#### DATA EXCERPTS

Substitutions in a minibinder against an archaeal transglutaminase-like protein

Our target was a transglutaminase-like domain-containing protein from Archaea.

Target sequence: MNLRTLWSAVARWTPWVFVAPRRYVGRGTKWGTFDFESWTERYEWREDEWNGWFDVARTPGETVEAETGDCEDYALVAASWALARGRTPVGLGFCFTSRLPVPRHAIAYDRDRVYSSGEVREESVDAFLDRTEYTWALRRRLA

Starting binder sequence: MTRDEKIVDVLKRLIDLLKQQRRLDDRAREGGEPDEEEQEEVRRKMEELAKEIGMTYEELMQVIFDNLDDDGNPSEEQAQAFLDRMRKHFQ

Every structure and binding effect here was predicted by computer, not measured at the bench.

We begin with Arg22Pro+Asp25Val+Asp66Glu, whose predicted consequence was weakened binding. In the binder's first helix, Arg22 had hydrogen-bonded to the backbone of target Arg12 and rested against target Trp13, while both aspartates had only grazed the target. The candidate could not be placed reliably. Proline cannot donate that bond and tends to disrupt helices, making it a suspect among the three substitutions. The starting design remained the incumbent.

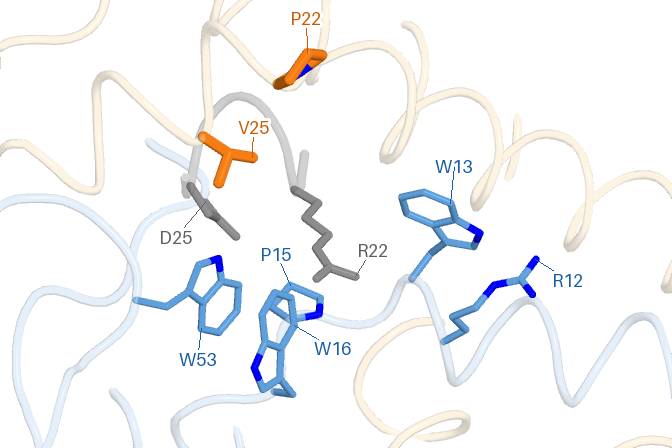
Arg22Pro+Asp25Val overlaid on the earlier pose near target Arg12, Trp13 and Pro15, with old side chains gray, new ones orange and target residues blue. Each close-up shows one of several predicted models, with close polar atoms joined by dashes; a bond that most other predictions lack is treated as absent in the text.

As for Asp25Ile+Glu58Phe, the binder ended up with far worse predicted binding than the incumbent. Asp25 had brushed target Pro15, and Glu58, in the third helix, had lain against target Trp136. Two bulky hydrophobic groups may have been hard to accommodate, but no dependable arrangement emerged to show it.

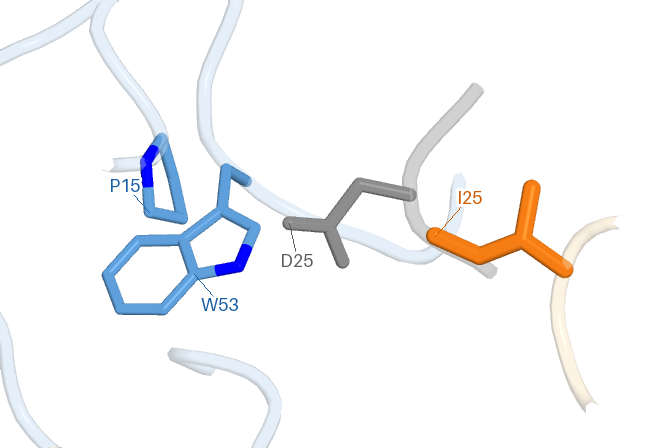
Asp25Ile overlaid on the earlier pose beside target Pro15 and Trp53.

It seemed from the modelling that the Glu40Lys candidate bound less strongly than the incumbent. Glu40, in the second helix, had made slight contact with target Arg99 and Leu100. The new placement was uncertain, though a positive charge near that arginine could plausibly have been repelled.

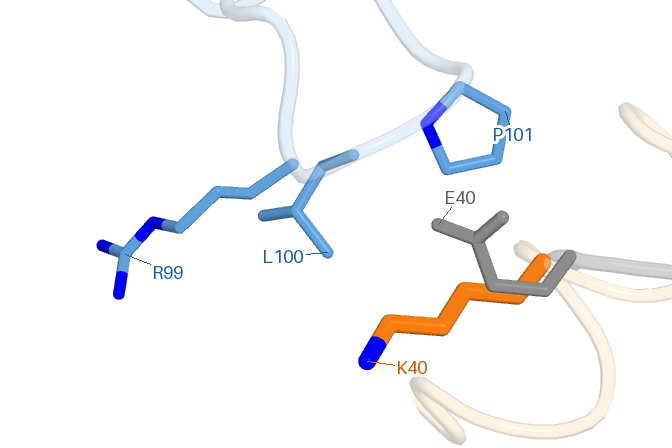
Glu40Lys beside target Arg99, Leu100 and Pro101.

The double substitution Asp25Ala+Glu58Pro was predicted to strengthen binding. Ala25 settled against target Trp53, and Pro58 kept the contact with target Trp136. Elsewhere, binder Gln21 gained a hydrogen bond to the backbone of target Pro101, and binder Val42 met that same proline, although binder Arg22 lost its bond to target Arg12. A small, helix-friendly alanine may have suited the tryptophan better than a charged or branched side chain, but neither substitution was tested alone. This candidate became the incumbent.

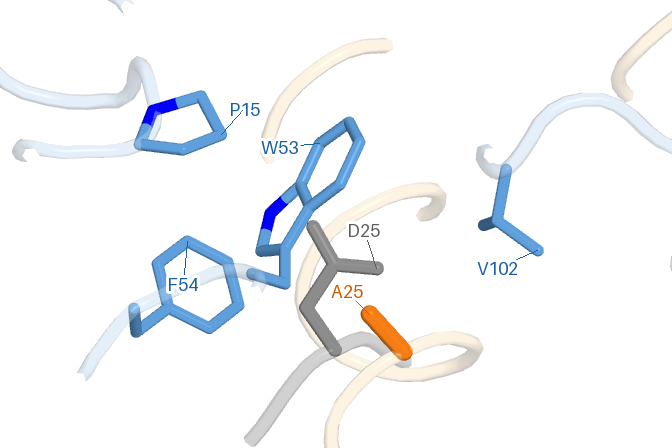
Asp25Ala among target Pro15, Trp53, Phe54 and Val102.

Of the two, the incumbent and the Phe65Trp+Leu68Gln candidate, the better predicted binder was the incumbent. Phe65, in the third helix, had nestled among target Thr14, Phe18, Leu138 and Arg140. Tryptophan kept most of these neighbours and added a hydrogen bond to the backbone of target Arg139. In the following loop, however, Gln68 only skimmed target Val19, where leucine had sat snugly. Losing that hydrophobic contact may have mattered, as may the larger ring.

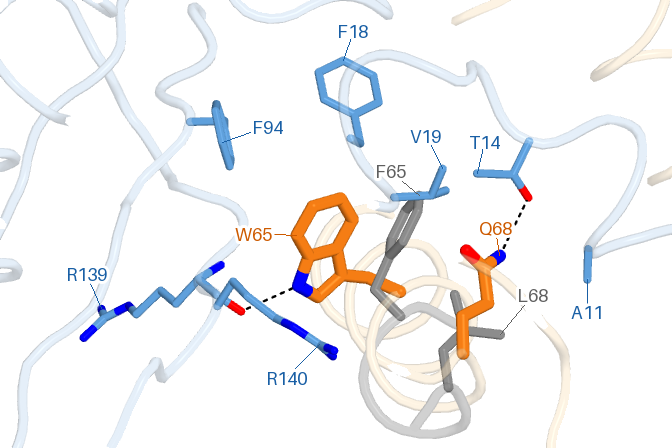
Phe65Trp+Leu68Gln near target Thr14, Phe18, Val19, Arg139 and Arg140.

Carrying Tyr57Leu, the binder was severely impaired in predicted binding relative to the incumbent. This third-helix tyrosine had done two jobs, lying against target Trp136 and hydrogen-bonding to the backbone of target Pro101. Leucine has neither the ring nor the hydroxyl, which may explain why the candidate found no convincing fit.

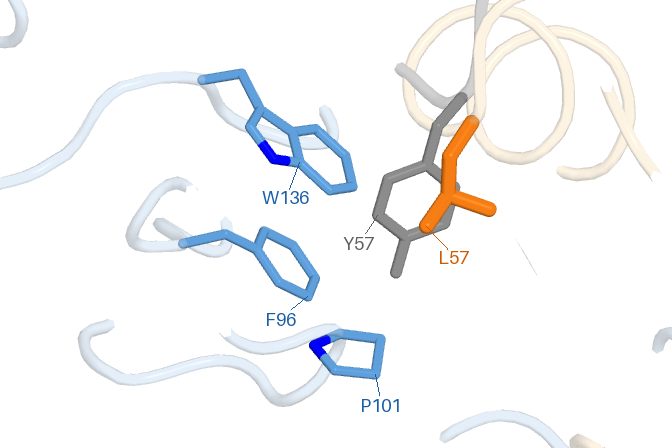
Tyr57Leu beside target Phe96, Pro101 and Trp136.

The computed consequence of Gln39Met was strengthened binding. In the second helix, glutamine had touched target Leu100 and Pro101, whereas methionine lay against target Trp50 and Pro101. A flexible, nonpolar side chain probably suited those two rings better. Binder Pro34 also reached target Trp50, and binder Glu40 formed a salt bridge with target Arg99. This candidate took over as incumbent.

########
#### DATA EXCERPTS

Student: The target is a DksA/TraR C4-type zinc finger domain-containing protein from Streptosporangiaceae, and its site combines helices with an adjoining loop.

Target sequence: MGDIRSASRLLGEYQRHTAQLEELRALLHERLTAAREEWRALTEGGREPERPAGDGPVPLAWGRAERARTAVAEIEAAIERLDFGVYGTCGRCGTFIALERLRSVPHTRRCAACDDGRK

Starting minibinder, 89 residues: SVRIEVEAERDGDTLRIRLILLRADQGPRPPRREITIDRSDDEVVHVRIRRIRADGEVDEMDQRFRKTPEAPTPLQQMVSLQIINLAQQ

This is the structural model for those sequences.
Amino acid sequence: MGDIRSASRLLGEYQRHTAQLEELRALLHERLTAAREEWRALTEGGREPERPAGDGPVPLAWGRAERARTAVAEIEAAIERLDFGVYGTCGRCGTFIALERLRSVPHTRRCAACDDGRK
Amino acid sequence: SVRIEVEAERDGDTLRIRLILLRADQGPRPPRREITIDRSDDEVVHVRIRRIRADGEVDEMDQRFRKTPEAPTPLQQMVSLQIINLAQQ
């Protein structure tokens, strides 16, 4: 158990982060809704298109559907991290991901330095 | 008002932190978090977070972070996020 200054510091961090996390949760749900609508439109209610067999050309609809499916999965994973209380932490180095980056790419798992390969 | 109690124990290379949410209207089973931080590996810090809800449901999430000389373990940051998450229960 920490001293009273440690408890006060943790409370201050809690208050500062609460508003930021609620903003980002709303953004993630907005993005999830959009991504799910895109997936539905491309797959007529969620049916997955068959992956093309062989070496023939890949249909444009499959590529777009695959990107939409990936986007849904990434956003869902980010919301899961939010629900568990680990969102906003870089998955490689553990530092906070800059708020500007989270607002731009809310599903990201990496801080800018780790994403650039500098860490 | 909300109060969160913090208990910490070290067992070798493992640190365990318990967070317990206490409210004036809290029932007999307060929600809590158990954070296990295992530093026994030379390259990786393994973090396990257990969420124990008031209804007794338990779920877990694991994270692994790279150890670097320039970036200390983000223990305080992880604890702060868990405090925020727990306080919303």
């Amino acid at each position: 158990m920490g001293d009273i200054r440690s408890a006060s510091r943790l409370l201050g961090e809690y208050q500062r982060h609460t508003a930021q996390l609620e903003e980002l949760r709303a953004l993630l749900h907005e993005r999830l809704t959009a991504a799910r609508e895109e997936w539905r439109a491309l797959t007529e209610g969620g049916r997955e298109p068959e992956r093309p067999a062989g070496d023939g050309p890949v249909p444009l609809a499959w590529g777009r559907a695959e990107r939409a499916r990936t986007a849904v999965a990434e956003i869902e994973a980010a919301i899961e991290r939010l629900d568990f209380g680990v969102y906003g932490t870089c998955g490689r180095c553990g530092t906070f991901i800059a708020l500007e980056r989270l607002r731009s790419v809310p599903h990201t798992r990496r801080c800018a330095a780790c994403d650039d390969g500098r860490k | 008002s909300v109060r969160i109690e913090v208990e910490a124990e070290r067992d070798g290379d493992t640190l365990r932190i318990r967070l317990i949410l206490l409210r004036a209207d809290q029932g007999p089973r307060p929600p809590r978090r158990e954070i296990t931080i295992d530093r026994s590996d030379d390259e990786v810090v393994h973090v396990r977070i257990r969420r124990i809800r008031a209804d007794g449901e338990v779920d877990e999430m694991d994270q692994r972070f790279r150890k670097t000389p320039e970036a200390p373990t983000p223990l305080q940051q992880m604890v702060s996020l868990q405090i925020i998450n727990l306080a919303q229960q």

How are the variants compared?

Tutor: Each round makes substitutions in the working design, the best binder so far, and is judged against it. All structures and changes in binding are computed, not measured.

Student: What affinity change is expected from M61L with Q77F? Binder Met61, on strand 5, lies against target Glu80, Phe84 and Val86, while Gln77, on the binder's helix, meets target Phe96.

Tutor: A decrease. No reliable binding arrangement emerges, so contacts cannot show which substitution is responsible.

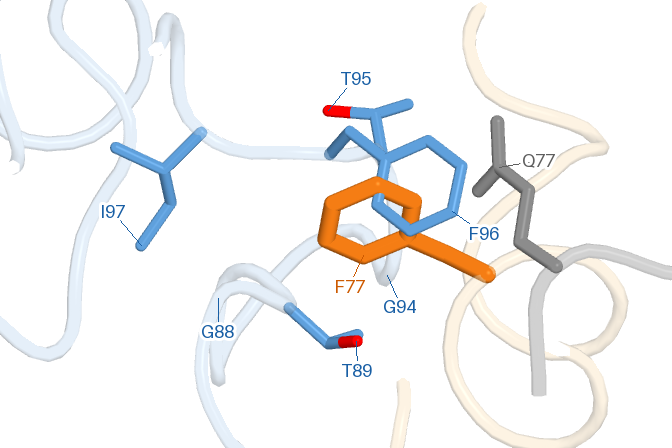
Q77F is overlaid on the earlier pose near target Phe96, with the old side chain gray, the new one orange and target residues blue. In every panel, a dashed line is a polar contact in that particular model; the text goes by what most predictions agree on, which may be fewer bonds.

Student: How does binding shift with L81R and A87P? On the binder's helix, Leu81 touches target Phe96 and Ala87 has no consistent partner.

########
#### DATA EXCERPTS

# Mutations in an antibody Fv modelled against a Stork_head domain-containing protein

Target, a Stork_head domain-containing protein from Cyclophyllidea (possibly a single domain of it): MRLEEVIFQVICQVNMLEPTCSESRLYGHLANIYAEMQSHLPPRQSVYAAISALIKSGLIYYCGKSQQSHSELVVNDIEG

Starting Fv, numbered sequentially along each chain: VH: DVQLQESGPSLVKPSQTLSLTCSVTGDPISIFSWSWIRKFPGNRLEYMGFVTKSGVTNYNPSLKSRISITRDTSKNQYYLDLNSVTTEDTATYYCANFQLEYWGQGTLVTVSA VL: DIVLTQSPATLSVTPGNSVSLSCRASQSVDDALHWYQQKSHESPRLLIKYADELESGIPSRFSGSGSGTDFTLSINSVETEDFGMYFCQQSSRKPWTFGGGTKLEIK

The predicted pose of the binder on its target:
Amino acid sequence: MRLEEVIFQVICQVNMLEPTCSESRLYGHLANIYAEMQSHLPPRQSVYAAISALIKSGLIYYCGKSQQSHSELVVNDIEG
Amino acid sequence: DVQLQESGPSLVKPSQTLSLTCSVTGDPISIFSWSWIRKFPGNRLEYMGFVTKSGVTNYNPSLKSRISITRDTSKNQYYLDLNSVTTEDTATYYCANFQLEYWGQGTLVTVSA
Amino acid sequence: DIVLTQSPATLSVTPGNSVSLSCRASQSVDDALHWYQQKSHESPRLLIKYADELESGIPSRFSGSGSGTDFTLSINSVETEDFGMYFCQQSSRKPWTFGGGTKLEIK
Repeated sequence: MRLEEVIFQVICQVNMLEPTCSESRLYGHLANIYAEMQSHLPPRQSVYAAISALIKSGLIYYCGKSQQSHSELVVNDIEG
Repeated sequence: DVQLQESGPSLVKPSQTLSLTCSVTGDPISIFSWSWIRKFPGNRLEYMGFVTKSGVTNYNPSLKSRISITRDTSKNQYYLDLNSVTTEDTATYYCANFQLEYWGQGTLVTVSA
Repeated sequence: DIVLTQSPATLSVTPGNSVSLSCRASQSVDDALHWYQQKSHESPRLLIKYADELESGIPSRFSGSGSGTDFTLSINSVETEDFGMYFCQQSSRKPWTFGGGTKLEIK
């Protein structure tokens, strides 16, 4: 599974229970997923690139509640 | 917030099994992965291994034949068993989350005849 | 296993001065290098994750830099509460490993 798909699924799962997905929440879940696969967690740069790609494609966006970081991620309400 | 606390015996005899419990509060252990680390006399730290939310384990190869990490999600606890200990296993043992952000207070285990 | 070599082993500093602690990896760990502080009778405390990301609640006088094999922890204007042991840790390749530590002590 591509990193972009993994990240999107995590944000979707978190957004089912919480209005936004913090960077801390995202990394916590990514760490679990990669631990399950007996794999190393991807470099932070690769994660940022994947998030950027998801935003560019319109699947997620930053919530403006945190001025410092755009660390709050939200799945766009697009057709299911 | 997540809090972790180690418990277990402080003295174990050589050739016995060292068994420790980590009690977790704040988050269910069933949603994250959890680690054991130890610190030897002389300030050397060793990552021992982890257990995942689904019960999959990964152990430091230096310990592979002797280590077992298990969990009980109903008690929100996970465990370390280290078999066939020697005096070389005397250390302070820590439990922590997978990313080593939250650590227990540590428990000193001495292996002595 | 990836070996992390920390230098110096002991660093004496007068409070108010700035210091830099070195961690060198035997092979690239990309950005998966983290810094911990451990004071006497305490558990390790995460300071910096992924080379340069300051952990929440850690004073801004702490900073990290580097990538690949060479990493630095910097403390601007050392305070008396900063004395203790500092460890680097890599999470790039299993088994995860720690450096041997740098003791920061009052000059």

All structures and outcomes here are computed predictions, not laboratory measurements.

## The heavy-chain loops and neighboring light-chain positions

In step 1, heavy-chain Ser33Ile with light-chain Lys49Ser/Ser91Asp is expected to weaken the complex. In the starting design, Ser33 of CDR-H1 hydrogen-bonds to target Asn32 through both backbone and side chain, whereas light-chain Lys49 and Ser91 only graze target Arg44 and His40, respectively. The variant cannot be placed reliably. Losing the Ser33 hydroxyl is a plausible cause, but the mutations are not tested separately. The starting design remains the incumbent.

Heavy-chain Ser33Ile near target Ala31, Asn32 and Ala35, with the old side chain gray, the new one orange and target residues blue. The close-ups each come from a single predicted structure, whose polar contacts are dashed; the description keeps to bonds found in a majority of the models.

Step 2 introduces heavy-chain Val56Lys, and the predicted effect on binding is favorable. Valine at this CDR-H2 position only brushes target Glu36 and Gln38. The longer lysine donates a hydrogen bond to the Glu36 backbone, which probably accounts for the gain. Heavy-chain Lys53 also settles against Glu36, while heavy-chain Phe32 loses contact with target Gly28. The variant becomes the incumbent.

########

Where the listing above has a line with "Substitutions in a", start there, and output every line exactly through the line with "We begin with", which is also included.

• _EXPECTED ANSWER_
Substitutions in a minibinder against an archaeal transglutaminase-like protein

Our target was a transglutaminase-like domain-containing protein from Archaea.

Target sequence: MNLRTLWSAVARWTPWVFVAPRRYVGRGTKWGTFDFESWTERYEWREDEWNGWFDVARTPGETVEAETGDCEDYALVAASWALARGRTPVGLGFCFTSRLPVPRHAIAYDRDRVYSSGEVREESVDAFLDRTEYTWALRRRLA

Starting binder sequence: MTRDEKIVDVLKRLIDLLKQQRRLDDRAREGGEPDEEEQEEVRRKMEELAKEIGMTYEELMQVIFDNLDDDGNPSEEQAQAFLDRMRKHFQ

Every structure and binding effect here was predicted by computer, not measured at the bench.

We begin with Arg22Pro+Asp25Val+Asp66Glu, whose predicted consequence was weakened binding. In the binder's first helix, Arg22 had hydrogen-bonded to the backbone of target Arg12 and rested against target Trp13, while both aspartates had only grazed the target. The candidate could not be placed reliably. Proline cannot donate that bond and tends to disrupt helices, making it a suspect among the three substitutions. The starting design remained the incumbent.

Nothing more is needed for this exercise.